As they were walking to the fifth beat they came to a great peepul tree in which, high up, one could hear imperial pigeons cooing. It was a sound like the far-off lowing of cows. One bird fluttered out and perched alone on the topmost bough, a small greyish shape.
‘Try a sitting shot,’ Flory said to Elizabeth. ‘Get your sight on him and pull off without waiting. Don’t shut your left eye.’
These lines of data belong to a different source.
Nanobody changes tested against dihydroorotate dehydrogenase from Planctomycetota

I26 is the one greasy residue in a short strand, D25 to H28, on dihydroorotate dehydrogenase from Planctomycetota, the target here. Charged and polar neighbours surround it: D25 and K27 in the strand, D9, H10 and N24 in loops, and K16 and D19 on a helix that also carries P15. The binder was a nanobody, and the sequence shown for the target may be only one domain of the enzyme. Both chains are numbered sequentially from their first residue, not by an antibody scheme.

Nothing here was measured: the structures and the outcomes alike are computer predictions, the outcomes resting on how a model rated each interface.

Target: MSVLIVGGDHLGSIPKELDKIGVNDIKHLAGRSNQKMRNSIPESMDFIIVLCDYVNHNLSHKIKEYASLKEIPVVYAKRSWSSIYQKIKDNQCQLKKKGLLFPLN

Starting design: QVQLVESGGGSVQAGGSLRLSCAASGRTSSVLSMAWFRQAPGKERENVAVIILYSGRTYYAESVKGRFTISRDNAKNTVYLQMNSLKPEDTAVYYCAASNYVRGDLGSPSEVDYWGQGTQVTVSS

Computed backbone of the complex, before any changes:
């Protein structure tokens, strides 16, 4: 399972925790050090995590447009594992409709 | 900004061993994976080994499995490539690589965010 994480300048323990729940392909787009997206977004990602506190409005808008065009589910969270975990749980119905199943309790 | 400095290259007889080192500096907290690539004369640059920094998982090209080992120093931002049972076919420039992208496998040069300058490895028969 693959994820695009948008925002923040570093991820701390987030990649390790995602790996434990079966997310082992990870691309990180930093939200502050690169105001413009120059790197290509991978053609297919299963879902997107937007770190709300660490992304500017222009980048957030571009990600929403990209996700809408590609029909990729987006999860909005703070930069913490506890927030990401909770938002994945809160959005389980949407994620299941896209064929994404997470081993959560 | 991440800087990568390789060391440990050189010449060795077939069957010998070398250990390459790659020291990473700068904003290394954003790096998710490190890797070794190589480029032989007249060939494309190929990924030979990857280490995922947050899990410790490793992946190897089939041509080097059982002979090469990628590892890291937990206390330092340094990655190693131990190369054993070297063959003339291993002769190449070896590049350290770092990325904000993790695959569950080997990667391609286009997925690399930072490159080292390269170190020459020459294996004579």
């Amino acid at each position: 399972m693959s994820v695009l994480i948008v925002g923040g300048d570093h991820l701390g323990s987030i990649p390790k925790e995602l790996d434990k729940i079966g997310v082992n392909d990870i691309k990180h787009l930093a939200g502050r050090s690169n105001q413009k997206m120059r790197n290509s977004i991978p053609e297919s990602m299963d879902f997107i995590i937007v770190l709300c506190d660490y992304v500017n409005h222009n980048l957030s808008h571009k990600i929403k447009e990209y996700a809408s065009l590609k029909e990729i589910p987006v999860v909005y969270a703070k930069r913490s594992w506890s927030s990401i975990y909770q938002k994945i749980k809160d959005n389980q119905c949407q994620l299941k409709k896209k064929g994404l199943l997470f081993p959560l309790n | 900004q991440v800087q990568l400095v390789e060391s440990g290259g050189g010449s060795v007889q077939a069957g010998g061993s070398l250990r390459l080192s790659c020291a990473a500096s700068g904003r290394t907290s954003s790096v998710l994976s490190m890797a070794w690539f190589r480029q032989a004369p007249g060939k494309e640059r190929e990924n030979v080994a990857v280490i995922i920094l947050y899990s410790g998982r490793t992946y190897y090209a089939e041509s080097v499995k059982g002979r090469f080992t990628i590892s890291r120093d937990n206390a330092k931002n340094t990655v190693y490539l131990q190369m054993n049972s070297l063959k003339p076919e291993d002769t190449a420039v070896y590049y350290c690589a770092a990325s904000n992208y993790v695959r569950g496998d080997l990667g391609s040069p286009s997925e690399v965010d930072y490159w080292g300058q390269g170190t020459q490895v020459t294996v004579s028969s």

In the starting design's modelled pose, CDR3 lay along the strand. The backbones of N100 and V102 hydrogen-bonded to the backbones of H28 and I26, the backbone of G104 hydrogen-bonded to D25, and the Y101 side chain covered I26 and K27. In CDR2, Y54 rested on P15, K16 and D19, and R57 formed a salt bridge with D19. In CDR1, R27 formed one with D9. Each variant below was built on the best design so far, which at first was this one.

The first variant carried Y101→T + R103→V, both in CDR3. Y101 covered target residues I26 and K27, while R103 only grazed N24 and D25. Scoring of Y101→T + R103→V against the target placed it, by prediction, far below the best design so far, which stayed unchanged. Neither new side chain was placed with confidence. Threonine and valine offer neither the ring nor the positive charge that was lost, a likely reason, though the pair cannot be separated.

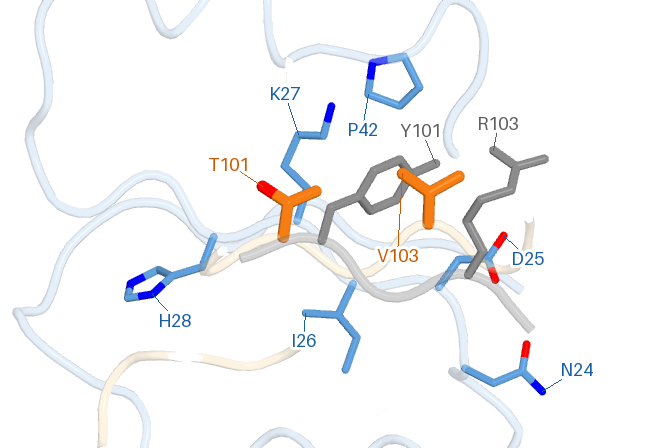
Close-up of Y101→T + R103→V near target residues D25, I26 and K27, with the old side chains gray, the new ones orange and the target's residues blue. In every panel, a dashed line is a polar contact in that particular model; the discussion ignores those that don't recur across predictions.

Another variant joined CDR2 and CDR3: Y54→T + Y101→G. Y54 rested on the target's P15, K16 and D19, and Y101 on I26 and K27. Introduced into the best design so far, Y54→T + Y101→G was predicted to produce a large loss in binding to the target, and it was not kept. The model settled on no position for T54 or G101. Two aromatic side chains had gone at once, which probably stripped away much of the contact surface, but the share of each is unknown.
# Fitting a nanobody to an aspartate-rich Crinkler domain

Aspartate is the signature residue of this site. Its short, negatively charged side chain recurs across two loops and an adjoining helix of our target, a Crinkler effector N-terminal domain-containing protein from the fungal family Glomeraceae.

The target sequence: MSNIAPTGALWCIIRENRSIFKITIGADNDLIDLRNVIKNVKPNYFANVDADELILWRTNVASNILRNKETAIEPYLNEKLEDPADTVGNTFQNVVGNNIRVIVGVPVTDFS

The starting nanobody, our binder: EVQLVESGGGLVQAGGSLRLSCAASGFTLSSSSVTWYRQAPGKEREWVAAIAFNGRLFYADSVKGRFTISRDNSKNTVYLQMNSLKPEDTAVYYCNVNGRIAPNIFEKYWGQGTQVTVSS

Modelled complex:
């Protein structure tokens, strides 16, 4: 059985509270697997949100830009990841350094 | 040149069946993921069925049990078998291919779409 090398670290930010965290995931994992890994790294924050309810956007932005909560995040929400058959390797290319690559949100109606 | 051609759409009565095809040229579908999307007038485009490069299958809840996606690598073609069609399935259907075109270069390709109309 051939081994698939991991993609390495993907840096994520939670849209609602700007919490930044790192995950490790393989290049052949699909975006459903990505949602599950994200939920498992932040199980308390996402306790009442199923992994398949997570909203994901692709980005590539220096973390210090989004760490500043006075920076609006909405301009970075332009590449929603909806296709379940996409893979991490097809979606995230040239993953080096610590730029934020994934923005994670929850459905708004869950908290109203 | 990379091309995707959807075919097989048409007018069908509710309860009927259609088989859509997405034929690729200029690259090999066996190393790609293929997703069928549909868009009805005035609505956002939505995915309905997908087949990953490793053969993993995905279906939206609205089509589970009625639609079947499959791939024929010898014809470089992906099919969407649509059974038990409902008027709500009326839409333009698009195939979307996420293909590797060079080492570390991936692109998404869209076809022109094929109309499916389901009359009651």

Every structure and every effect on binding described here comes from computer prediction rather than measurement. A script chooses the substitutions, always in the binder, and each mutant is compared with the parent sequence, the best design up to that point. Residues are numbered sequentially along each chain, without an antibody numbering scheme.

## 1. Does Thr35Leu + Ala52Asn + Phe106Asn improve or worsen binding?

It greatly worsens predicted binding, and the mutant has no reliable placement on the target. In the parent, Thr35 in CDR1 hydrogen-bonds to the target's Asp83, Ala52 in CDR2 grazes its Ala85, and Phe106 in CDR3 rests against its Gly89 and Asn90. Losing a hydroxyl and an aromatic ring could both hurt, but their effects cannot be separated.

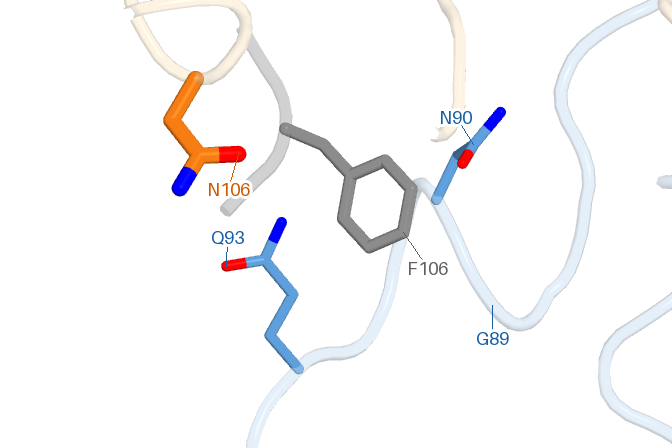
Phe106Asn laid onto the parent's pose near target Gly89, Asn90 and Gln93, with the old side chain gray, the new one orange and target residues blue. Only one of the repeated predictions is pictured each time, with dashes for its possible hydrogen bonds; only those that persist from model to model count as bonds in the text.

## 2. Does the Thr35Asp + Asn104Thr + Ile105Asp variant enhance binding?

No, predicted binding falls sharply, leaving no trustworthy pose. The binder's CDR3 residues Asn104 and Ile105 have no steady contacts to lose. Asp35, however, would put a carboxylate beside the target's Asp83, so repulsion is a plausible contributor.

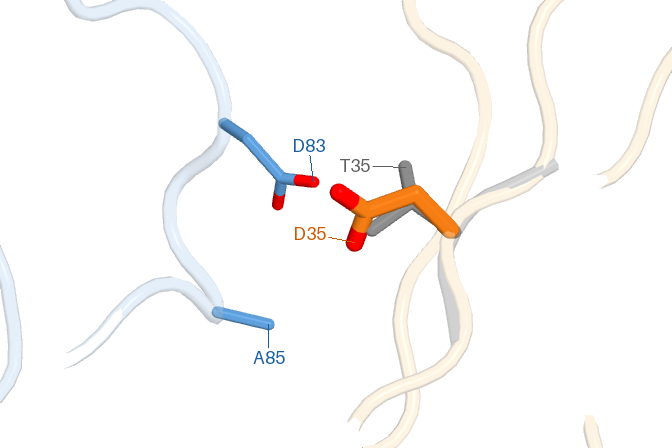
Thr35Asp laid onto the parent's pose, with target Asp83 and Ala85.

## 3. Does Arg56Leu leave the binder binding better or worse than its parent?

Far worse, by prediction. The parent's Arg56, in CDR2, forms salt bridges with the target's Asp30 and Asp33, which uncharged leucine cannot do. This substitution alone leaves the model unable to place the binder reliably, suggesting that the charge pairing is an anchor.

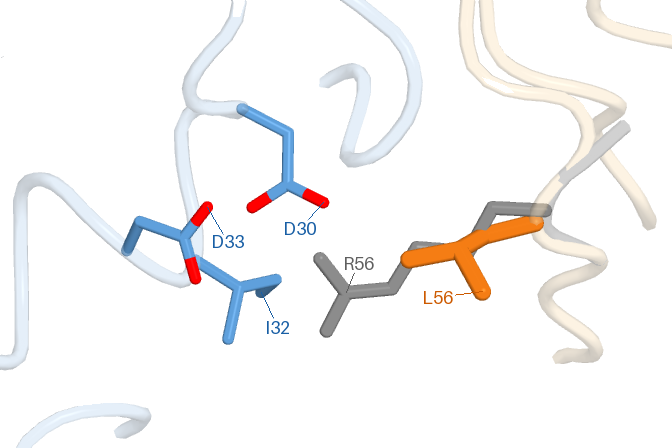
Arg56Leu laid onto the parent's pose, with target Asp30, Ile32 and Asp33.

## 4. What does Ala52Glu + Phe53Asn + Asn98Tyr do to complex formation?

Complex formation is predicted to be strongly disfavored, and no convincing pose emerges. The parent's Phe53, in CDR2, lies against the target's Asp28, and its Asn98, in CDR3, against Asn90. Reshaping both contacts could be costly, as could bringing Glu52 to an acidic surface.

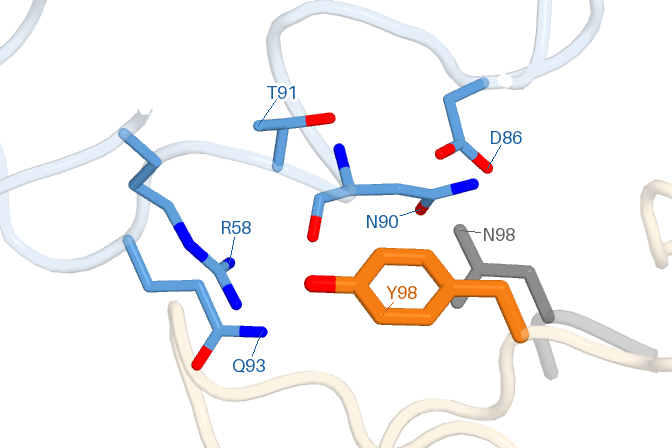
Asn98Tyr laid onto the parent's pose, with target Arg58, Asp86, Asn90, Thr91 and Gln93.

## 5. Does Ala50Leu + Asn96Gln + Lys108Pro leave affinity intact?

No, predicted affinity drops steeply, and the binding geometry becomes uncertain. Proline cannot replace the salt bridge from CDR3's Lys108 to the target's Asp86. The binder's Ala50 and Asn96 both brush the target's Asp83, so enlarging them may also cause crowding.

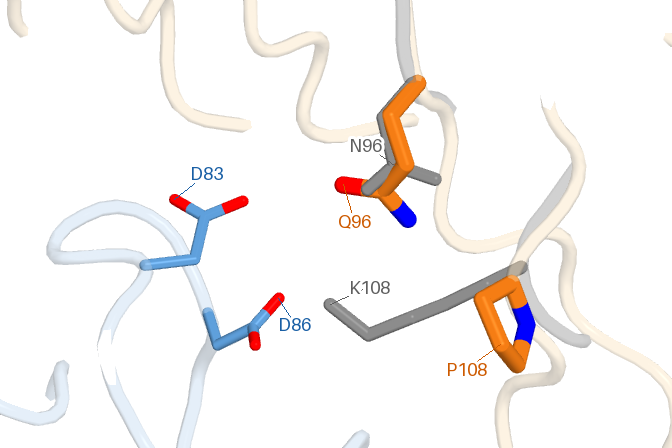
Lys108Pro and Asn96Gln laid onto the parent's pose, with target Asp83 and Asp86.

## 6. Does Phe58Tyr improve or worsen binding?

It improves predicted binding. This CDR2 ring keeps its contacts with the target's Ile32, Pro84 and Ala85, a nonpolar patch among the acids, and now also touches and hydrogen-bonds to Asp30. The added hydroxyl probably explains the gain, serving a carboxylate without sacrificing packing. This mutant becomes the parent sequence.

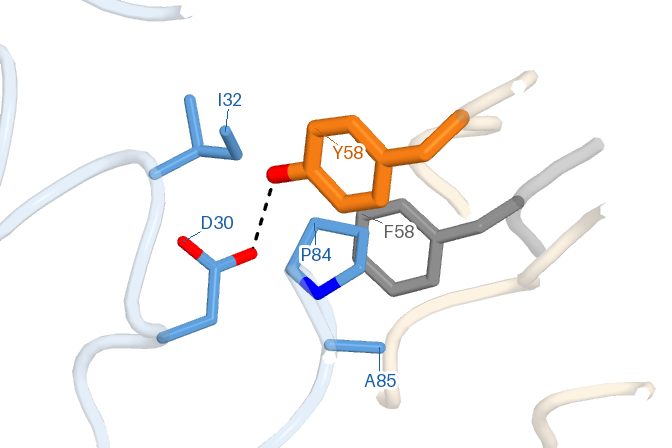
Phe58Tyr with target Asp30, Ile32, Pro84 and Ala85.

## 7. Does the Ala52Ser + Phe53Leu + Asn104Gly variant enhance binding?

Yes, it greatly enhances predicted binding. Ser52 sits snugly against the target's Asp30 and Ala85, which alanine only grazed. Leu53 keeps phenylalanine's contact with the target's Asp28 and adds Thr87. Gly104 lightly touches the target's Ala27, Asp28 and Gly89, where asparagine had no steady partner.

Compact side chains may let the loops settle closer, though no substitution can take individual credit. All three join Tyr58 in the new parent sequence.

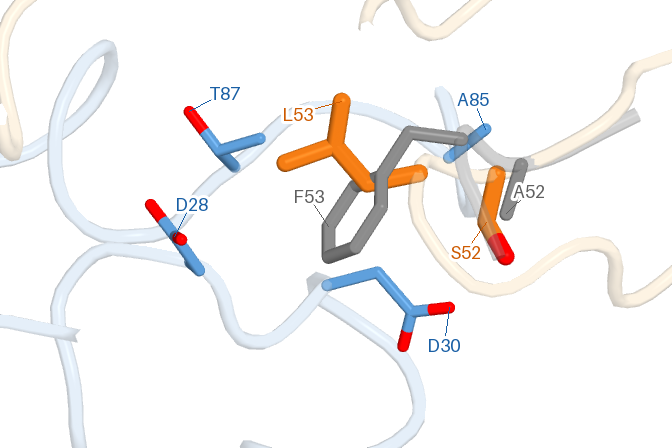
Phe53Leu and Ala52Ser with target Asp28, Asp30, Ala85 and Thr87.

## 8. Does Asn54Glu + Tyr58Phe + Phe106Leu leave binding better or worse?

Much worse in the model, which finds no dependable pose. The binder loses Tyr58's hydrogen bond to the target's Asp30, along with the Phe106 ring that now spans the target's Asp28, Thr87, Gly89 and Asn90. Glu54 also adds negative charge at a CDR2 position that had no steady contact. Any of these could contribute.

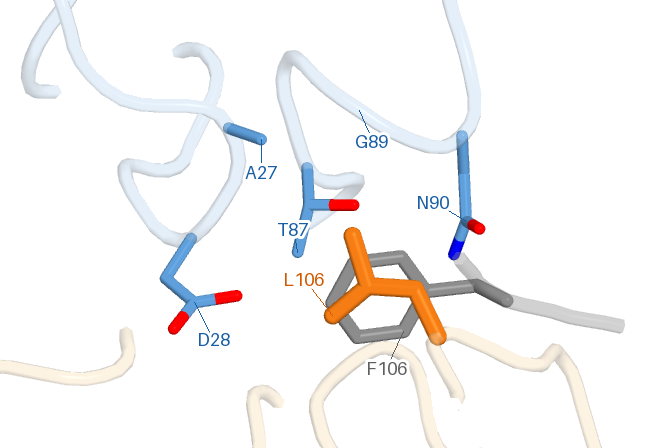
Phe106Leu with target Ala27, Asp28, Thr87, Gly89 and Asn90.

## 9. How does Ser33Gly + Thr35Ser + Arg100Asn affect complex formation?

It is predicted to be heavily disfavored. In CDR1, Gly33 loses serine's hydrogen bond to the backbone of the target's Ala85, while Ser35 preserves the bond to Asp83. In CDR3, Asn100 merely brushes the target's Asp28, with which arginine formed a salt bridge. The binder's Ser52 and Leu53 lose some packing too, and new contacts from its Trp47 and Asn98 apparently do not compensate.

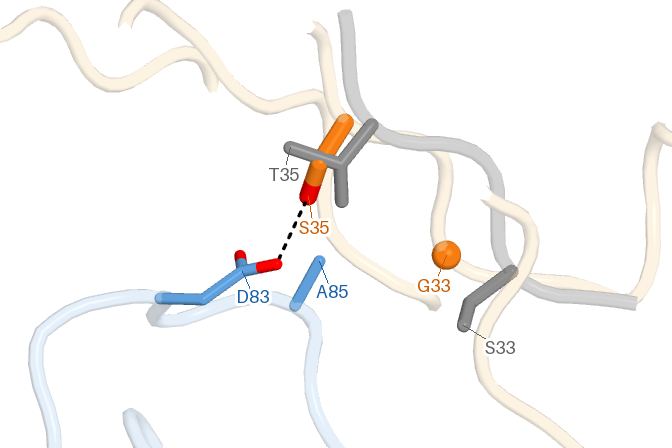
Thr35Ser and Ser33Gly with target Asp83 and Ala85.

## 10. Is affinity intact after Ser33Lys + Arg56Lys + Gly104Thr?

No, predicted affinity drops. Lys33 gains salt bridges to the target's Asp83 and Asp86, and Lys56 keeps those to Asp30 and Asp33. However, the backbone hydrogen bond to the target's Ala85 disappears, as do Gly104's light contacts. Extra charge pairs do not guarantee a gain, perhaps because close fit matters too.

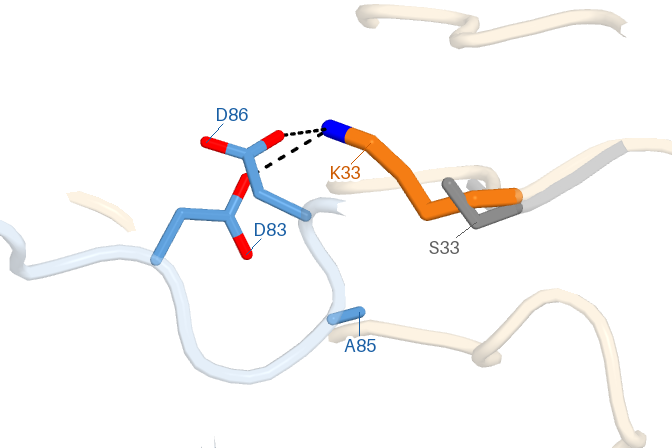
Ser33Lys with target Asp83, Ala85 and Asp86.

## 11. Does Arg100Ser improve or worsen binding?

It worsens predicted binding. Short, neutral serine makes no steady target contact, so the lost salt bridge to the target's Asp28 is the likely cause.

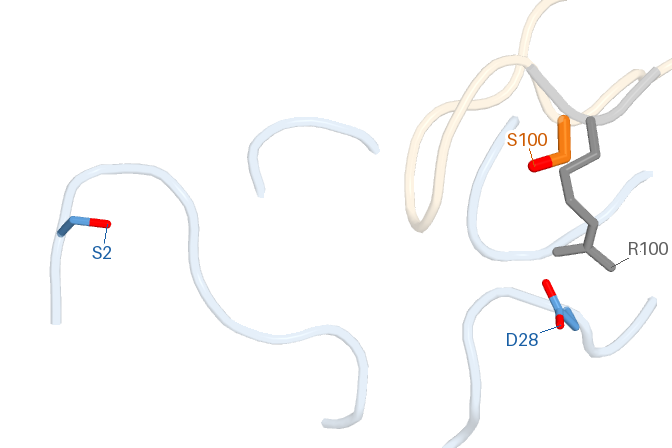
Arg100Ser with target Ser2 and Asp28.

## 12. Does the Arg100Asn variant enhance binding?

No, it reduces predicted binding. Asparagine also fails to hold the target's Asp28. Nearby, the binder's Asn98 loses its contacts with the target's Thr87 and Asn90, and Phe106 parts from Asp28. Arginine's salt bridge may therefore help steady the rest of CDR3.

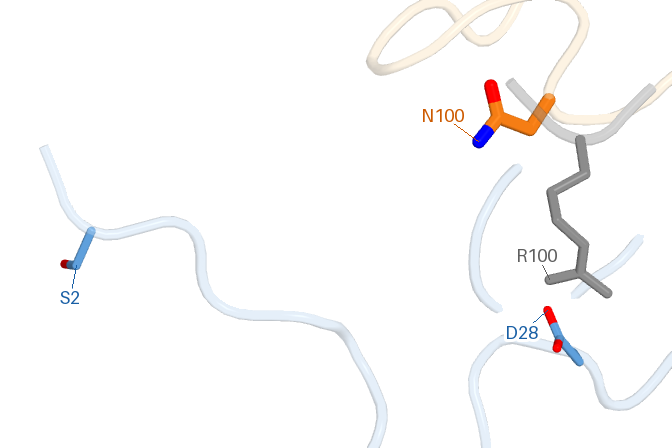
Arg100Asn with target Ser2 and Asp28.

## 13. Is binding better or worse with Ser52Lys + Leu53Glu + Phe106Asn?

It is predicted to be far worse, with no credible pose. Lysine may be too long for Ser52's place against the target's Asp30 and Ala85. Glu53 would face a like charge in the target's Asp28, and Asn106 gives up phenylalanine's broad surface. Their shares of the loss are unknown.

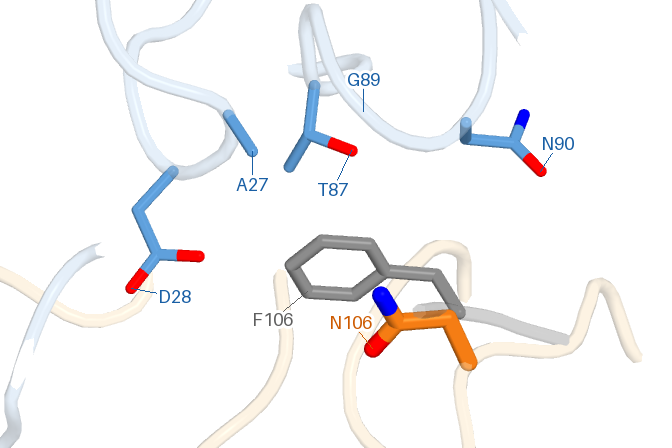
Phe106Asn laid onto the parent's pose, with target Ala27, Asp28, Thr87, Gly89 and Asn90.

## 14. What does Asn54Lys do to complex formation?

Elizabeth raised her gun, which had begun trembling as usual. The beaters halted in a group to watch, and some of them could not refrain from clicking their tongues; they thought it queer and rather shocking to see a woman handle a gun. With a violent effort of will Elizabeth kept her gun still for a second, and pulled the trigger. She did not hear the shot; one never does when it has gone home. The bird seemed to jump upwards from the bough, then down it came, tumbling over and over, and stuck in a fork ten yards up. One of the beaters laid down his dah and glanced appraisingly at the tree; then he walked to a great creeper, thick as a man’s thigh and twisted like a stick of barley sugar, that hung far out from a bough. He ran up the creeper as easily as though it had been a ladder, walked upright along the broad bough, and brought the pigeon to the ground. He put it limp and warm into Elizabeth’s hand.
She could hardly give it up, the feel of it so ravished her. She could have kissed it, hugged it to her breast. All the men, Flory and Ko S’la and the beaters, smiled at one another to see her fondling the dead bird. Reluctantly, she gave it to Ko S’la to put in the bag. She was conscious of an extraordinary desire to fling her arms round Flory’s neck and kiss him; and in some way it was the killing of the pigeon that made her feel this.
After the fifth beat the hunter explained to Flory that they must cross a clearing that was used for growing pineapples, and would beat another patch of jungle beyond. They came out into sunlight, dazzling after the jungle gloom. The clearing was an oblong of an acre or two hacked out of the jungle like a patch mown in long grass, with the pineapples, prickly cactus-like plants, growing in rows, almost smothered by weeds. A low hedge of thorns divided the field in the middle. They had nearly crossed the field when there was a sharp cock-a-doodle-doo from beyond the hedge.
‘Oh, listen!’ said Elizabeth, stopping. ‘Was that a jungle cock?’